_Task statement_. Please copy the lines below, exactly as they are, from the one with "V50I and L46G" through the one with "N39I and V43F", and leave out the pictures.

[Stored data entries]
++++++++++++++++++++
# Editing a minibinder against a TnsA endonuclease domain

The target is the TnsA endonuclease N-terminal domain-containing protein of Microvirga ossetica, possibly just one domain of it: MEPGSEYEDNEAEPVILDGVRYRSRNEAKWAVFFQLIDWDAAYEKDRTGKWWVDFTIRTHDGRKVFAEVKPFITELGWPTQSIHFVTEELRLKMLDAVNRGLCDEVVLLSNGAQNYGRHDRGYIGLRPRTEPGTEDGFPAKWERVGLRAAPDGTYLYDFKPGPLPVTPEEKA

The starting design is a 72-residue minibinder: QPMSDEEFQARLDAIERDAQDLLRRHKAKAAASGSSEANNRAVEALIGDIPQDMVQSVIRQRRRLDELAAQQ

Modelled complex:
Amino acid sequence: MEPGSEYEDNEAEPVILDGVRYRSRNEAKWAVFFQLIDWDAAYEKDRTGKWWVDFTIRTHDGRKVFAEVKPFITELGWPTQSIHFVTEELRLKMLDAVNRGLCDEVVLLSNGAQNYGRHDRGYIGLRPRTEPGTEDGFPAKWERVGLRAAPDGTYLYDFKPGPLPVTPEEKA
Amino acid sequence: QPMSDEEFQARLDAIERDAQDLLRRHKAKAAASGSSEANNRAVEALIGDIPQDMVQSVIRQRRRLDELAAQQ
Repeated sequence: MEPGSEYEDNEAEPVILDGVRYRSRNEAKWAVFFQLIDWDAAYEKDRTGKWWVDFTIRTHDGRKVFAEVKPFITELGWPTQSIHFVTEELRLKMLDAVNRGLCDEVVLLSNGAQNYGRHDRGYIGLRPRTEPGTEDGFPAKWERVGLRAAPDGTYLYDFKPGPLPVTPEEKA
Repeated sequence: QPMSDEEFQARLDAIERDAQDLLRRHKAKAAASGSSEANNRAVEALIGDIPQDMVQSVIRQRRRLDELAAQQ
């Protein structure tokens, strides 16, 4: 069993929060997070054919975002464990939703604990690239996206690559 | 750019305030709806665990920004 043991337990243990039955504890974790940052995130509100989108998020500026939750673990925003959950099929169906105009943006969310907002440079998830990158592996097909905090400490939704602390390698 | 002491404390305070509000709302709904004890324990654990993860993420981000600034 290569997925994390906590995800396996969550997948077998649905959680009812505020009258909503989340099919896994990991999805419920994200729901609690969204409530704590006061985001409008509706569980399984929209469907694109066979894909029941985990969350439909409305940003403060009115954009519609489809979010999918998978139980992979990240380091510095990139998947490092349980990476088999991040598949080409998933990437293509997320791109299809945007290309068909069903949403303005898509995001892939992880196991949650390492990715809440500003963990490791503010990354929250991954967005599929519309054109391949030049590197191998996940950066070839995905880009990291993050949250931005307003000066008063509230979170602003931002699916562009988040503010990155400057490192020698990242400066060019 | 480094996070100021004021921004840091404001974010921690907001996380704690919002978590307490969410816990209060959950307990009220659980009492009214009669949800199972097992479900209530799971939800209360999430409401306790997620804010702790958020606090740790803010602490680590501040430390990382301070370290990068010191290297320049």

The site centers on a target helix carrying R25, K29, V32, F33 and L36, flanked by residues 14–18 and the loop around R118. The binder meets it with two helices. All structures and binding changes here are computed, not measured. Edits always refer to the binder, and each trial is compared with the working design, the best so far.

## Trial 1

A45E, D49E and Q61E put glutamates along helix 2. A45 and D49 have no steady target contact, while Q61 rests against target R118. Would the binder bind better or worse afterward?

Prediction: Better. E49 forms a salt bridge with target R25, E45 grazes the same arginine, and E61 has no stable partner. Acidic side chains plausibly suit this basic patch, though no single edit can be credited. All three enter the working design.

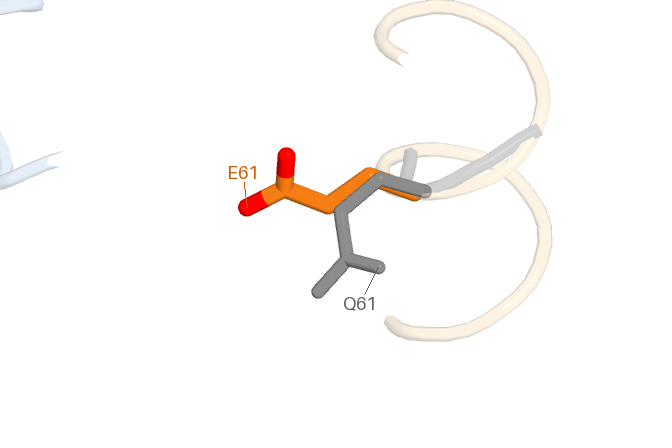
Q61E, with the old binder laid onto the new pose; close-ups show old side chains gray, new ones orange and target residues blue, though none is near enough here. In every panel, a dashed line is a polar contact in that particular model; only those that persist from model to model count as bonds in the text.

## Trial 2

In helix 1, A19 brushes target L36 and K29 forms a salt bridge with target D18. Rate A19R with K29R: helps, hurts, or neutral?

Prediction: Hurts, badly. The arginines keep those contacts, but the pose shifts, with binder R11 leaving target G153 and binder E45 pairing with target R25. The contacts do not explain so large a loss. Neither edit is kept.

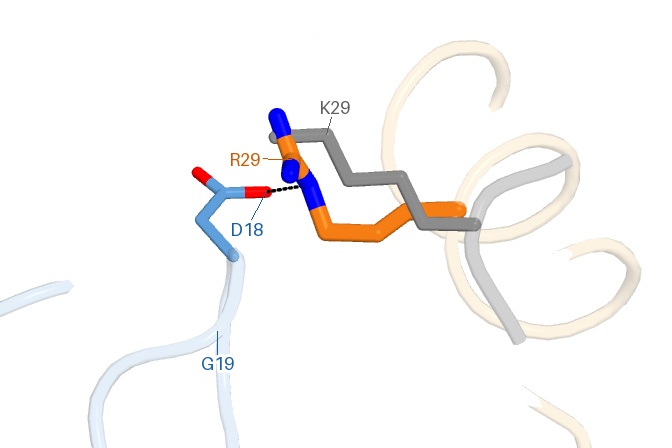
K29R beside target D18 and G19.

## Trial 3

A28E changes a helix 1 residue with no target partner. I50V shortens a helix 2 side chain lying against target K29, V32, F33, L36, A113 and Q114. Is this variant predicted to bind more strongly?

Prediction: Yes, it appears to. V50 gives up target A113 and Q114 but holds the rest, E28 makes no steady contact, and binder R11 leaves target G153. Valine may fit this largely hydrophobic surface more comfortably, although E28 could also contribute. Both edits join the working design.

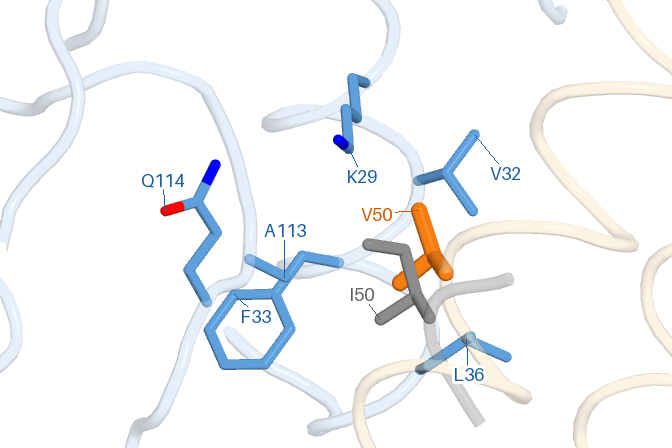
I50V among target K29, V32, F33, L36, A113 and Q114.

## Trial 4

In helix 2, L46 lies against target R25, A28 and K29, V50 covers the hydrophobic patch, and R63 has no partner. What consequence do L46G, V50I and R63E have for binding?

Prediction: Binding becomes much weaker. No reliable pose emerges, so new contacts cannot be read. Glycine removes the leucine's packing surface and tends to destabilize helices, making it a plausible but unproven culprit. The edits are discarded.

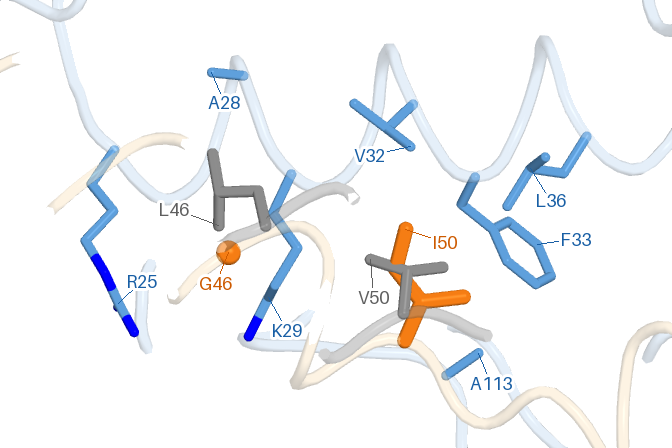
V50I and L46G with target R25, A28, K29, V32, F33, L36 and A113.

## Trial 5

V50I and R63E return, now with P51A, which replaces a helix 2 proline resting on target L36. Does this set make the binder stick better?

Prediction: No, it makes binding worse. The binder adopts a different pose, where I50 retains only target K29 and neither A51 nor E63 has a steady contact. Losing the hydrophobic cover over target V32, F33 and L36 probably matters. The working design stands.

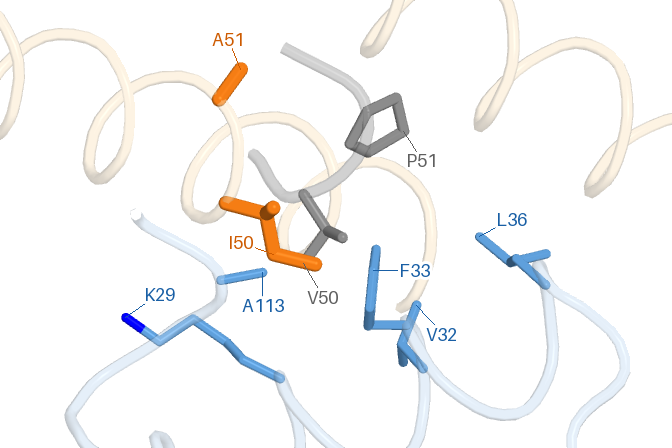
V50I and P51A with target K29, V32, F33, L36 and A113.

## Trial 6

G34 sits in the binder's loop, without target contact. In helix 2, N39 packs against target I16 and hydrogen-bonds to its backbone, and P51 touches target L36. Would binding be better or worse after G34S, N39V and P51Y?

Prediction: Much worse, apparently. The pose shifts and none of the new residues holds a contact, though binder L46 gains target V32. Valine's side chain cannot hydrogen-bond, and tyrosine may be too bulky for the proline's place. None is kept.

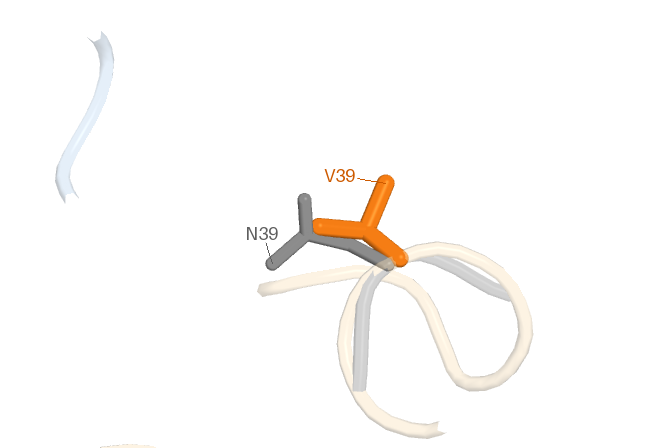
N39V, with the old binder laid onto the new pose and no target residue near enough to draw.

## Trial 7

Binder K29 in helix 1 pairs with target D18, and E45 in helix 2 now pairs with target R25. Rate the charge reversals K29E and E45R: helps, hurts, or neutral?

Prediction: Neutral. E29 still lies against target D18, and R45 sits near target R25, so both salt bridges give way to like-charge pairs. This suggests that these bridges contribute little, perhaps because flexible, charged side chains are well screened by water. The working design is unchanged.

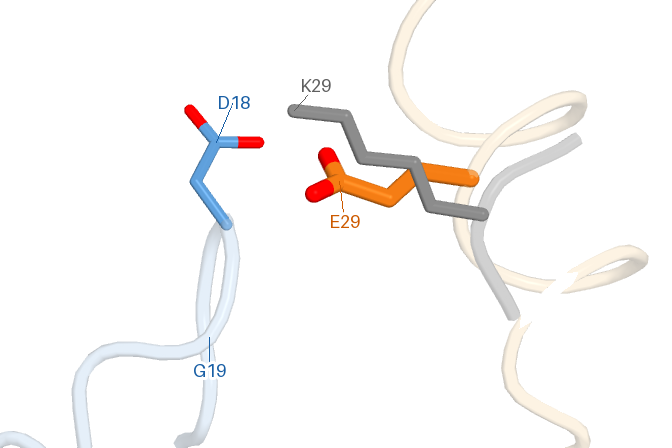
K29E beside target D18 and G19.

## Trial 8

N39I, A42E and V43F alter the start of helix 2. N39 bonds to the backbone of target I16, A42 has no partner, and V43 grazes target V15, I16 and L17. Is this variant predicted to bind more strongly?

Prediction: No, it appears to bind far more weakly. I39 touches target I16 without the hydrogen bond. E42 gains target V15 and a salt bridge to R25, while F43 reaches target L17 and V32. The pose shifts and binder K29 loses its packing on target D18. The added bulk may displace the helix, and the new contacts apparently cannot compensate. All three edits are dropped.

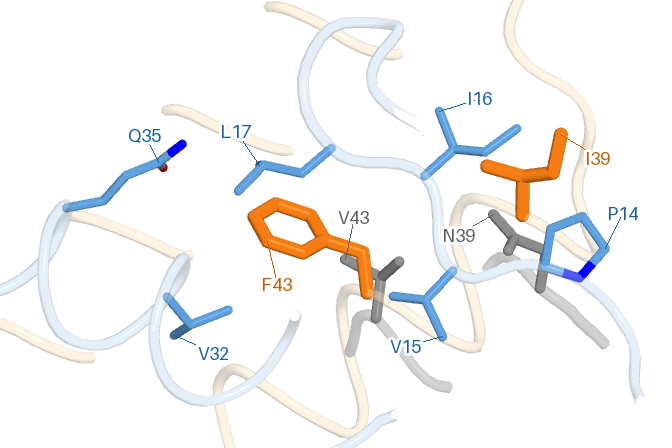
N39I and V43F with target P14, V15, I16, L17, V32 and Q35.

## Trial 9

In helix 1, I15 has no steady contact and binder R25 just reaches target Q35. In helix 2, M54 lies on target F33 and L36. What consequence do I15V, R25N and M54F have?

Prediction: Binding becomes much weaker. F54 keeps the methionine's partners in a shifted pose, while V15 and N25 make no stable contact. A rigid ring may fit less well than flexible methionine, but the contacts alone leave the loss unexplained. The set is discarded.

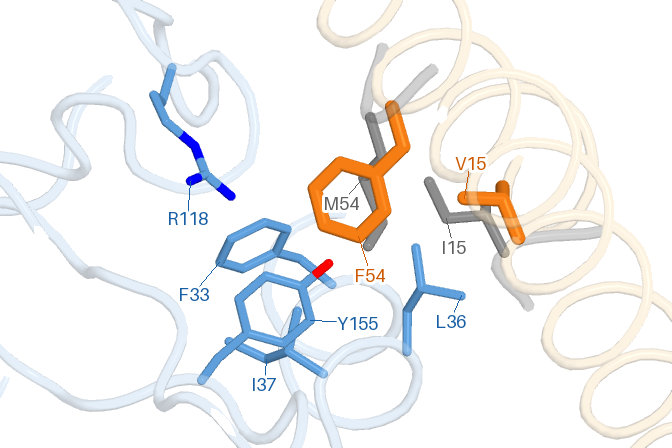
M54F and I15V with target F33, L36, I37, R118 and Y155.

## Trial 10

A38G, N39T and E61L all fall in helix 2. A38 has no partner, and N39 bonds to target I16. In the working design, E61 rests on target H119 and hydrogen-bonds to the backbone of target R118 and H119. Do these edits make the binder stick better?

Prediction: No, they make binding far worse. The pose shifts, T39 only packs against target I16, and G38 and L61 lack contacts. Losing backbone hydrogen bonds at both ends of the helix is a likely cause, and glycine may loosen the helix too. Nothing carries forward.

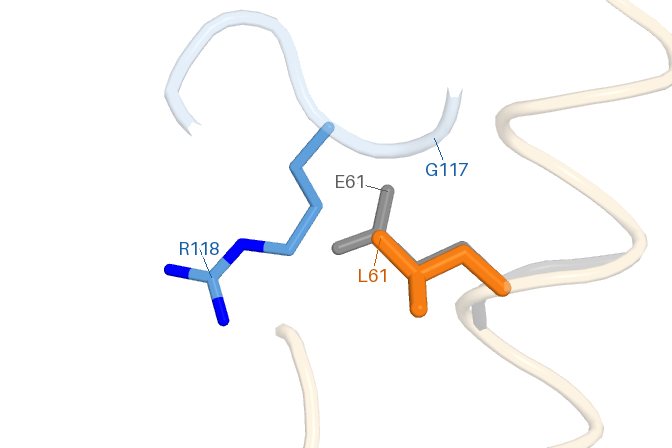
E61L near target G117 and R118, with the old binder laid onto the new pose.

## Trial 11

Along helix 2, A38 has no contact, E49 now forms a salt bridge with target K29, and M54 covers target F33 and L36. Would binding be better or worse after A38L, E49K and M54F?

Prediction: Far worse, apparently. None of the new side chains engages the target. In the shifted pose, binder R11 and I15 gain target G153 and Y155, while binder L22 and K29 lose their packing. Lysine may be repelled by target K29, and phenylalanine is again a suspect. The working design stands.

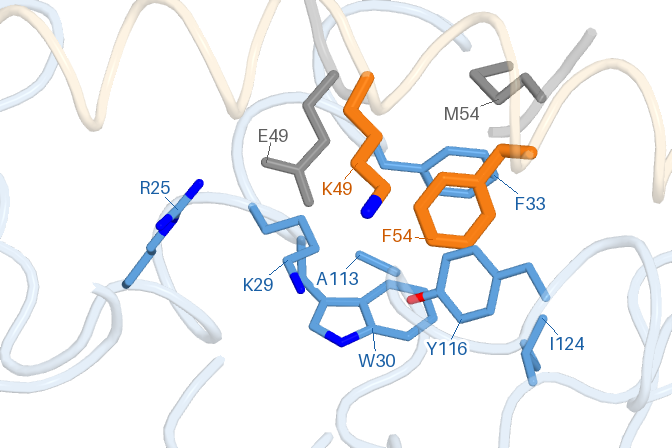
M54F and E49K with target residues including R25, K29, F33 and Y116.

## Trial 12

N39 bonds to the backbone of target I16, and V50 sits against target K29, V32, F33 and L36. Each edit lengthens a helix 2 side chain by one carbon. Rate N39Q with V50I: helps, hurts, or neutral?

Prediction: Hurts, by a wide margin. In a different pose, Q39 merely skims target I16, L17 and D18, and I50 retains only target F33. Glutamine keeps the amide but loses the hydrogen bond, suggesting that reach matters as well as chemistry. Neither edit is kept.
++++++++++++++++++++
_Task response_.
V50I and L46G with target R25, A28, K29, V32, F33, L36 and A113.

## Trial 5

V50I and R63E return, now with P51A, which replaces a helix 2 proline resting on target L36. Does this set make the binder stick better?

Prediction: No, it makes binding worse. The binder adopts a different pose, where I50 retains only target K29 and neither A51 nor E63 has a steady contact. Losing the hydrophobic cover over target V32, F33 and L36 probably matters. The working design stands.

V50I and P51A with target K29, V32, F33, L36 and A113.

## Trial 6

G34 sits in the binder's loop, without target contact. In helix 2, N39 packs against target I16 and hydrogen-bonds to its backbone, and P51 touches target L36. Would binding be better or worse after G34S, N39V and P51Y?

Prediction: Much worse, apparently. The pose shifts and none of the new residues holds a contact, though binder L46 gains target V32. Valine's side chain cannot hydrogen-bond, and tyrosine may be too bulky for the proline's place. None is kept.

N39V, with the old binder laid onto the new pose and no target residue near enough to draw.

## Trial 7

Binder K29 in helix 1 pairs with target D18, and E45 in helix 2 now pairs with target R25. Rate the charge reversals K29E and E45R: helps, hurts, or neutral?

Prediction: Neutral. E29 still lies against target D18, and R45 sits near target R25, so both salt bridges give way to like-charge pairs. This suggests that these bridges contribute little, perhaps because flexible, charged side chains are well screened by water. The working design is unchanged.

K29E beside target D18 and G19.

## Trial 8

N39I, A42E and V43F alter the start of helix 2. N39 bonds to the backbone of target I16, A42 has no partner, and V43 grazes target V15, I16 and L17. Is this variant predicted to bind more strongly?

Prediction: No, it appears to bind far more weakly. I39 touches target I16 without the hydrogen bond. E42 gains target V15 and a salt bridge to R25, while F43 reaches target L17 and V32. The pose shifts and binder K29 loses its packing on target D18. The added bulk may displace the helix, and the new contacts apparently cannot compensate. All three edits are dropped.

N39I and V43F with target P14, V15, I16, L17, V32 and Q35.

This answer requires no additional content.